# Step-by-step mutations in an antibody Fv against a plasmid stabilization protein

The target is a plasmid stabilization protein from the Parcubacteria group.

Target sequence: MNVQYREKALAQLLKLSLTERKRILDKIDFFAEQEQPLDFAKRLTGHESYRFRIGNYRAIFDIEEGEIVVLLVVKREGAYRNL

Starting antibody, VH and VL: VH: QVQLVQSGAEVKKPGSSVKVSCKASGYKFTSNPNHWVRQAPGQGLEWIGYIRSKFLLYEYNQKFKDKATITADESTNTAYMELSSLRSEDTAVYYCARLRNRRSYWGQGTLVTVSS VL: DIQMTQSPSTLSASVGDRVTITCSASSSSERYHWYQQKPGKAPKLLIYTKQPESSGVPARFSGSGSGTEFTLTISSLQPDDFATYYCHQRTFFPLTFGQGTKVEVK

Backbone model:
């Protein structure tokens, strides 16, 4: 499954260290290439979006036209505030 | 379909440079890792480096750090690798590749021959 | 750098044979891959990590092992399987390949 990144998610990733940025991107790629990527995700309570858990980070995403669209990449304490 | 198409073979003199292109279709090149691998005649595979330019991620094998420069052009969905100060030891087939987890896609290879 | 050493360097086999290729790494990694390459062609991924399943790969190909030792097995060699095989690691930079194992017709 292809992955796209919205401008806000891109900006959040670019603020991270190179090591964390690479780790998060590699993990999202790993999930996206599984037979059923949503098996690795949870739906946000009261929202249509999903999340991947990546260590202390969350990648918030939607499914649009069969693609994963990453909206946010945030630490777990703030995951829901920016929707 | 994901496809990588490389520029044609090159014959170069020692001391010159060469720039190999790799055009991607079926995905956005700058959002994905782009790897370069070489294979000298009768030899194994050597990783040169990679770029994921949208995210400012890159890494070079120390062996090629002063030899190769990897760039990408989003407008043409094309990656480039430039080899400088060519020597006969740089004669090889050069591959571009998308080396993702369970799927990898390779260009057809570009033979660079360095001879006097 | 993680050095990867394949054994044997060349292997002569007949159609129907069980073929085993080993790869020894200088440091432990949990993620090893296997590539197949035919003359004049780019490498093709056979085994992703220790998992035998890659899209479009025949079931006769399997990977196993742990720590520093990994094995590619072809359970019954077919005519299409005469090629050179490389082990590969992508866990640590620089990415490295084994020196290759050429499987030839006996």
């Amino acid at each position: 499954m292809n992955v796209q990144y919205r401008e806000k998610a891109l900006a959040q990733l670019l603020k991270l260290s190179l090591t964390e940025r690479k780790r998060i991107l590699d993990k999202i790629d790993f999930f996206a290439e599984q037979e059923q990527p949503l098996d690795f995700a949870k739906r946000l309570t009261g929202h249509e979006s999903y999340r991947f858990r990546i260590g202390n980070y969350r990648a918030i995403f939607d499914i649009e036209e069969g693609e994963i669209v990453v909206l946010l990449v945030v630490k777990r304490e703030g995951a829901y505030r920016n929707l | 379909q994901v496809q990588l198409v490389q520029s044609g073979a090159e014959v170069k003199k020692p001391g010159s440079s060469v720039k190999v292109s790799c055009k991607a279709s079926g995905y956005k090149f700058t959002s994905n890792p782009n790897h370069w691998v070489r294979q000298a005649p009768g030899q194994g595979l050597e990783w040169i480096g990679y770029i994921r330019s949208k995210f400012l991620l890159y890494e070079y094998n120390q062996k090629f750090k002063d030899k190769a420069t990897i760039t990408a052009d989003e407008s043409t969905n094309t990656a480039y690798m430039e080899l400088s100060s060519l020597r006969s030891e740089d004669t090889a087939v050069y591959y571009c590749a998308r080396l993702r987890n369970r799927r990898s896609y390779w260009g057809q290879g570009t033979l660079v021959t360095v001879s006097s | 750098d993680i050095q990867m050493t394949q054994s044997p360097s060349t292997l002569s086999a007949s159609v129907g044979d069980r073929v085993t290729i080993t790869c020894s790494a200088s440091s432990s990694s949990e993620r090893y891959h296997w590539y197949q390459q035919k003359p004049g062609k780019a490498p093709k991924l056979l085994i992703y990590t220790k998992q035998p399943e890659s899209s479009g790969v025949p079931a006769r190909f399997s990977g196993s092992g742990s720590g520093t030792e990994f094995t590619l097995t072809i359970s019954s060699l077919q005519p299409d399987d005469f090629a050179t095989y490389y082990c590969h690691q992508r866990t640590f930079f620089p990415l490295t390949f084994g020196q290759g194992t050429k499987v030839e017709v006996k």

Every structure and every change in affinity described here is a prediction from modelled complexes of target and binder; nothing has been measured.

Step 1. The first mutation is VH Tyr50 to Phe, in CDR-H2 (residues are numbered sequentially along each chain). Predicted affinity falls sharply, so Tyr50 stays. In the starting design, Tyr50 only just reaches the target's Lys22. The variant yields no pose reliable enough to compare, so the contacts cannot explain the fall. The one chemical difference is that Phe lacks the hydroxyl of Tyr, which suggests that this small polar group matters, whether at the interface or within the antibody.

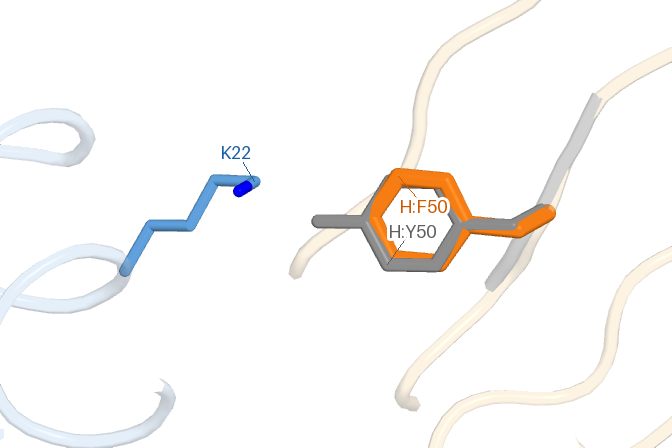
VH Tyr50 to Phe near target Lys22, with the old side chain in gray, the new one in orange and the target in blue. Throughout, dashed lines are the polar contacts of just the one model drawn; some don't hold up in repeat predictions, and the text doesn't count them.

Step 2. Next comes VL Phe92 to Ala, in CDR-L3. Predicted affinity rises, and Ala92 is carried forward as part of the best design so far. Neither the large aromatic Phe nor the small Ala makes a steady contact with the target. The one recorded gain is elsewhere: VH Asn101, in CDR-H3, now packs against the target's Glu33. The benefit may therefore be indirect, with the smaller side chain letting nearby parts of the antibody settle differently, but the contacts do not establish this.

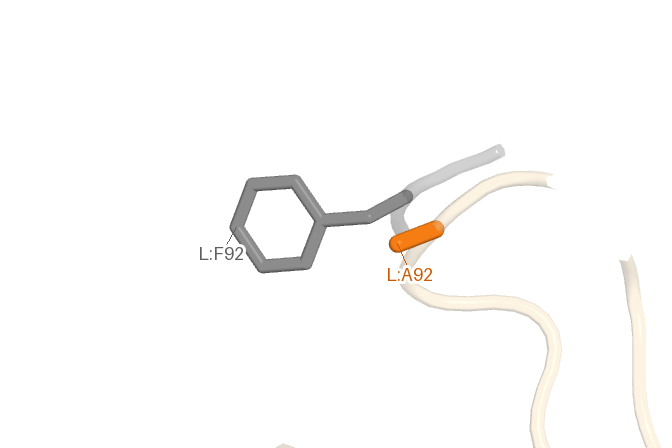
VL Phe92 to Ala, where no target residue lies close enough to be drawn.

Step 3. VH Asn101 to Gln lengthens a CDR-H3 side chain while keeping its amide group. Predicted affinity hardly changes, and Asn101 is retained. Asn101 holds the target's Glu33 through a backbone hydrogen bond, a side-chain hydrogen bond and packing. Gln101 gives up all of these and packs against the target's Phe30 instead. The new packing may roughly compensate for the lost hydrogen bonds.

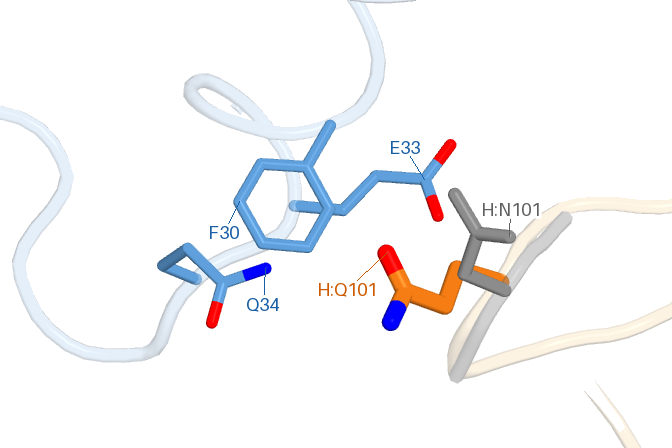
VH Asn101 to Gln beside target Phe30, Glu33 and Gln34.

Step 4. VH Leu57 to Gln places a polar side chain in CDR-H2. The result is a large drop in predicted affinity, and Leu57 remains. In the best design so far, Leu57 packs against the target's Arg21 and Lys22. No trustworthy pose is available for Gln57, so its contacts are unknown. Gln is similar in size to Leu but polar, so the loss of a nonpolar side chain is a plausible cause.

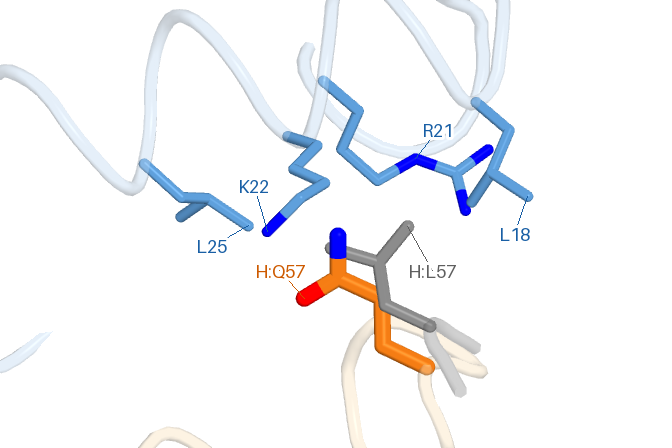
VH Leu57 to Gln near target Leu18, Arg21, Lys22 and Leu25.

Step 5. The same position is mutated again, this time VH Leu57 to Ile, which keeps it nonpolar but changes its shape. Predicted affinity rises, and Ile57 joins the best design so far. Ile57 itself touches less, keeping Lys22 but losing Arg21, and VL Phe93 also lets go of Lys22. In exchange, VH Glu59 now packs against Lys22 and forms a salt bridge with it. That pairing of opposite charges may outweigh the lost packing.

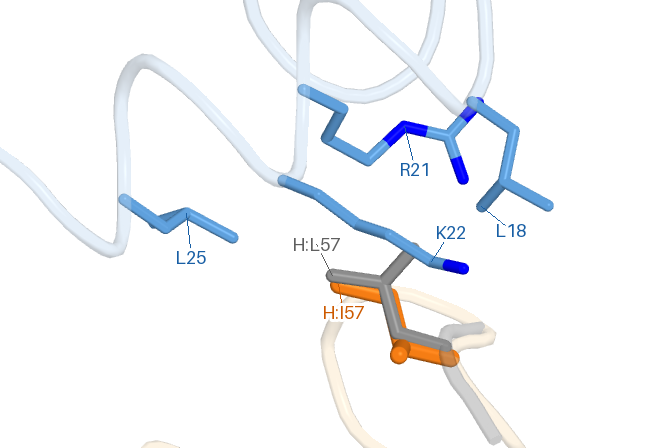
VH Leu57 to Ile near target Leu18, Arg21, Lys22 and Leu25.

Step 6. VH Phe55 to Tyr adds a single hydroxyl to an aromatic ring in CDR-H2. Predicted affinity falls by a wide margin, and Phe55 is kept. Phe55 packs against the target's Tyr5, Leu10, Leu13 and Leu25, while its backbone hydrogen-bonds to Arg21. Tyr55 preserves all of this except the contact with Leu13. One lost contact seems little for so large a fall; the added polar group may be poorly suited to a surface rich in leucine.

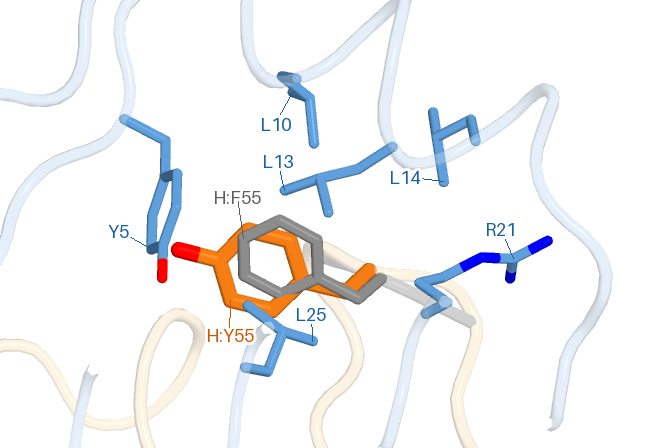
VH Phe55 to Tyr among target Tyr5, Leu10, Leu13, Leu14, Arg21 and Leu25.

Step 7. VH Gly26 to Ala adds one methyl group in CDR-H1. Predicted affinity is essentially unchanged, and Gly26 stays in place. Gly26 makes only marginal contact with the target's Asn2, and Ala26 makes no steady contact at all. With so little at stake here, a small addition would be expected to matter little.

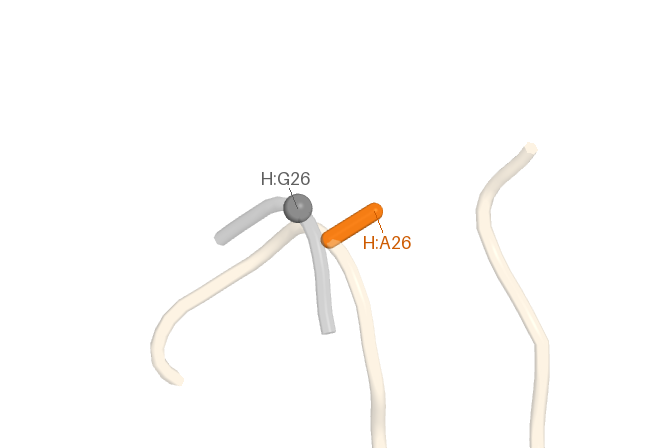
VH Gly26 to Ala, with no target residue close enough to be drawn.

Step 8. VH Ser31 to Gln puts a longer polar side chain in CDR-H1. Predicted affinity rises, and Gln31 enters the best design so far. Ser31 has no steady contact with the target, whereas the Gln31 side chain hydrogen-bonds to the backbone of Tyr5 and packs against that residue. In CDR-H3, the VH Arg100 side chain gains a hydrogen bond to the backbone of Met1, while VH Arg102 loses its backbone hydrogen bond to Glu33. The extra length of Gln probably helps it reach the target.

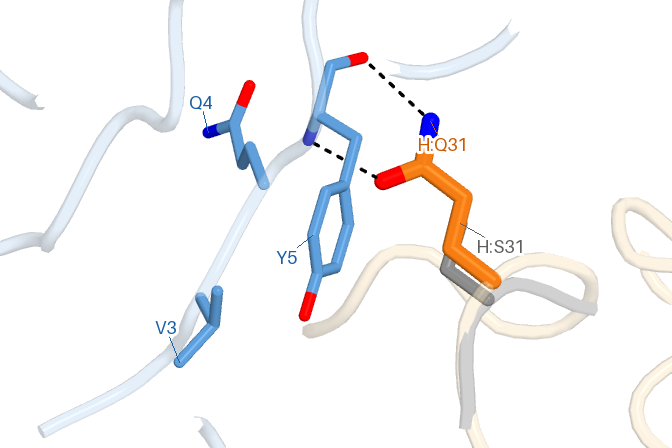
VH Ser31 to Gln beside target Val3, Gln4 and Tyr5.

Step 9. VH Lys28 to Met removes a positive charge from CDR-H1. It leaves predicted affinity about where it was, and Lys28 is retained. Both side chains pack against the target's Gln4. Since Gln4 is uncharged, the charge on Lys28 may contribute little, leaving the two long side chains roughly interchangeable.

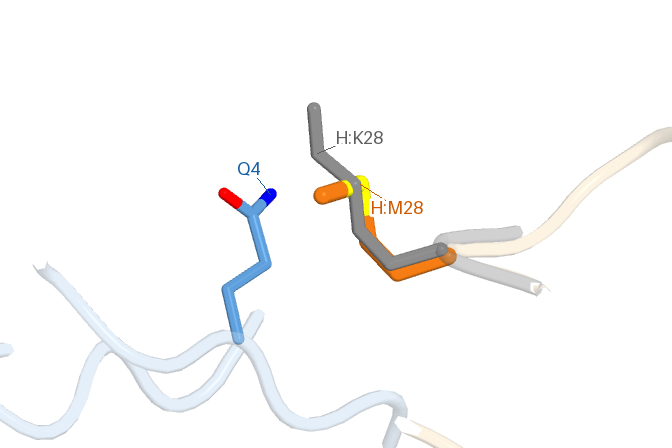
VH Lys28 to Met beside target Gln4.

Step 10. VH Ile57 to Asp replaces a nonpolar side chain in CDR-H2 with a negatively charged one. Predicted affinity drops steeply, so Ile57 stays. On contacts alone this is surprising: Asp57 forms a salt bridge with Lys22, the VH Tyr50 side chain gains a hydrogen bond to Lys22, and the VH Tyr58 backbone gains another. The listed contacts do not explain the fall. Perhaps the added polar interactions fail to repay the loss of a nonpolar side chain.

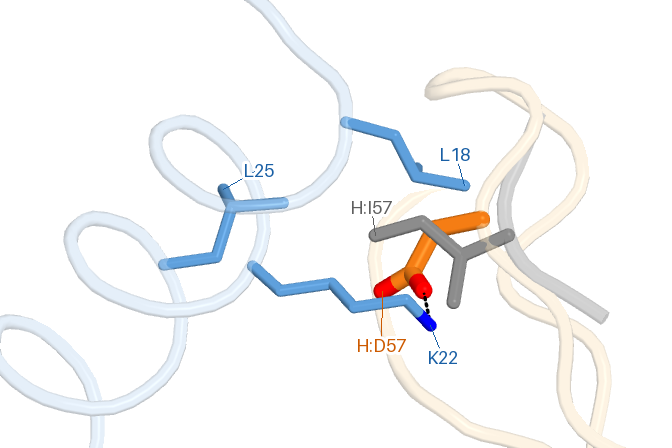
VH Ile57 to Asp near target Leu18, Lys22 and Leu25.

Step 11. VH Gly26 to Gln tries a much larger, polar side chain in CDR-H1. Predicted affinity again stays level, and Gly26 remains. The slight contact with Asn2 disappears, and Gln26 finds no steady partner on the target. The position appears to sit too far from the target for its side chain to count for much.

______

• **The problem**: Where the string "pose" occurs in the data, return the whole line.

• **Written answer**:
Step 1. The first mutation is VH Tyr50 to Phe, in CDR-H2 (residues are numbered sequentially along each chain). Predicted affinity falls sharply, so Tyr50 stays. In the starting design, Tyr50 only just reaches the target's Lys22. The variant yields no pose reliable enough to compare, so the contacts cannot explain the fall. The one chemical difference is that Phe lacks the hydroxyl of Tyr, which suggests that this small polar group matters, whether at the interface or within the antibody.
Step 4. VH Leu57 to Gln places a polar side chain in CDR-H2. The result is a large drop in predicted affinity, and Leu57 remains. In the best design so far, Leu57 packs against the target's Arg21 and Lys22. No trustworthy pose is available for Gln57, so its contacts are unknown. Gln is similar in size to Leu but polar, so the loss of a nonpolar side chain is a plausible cause.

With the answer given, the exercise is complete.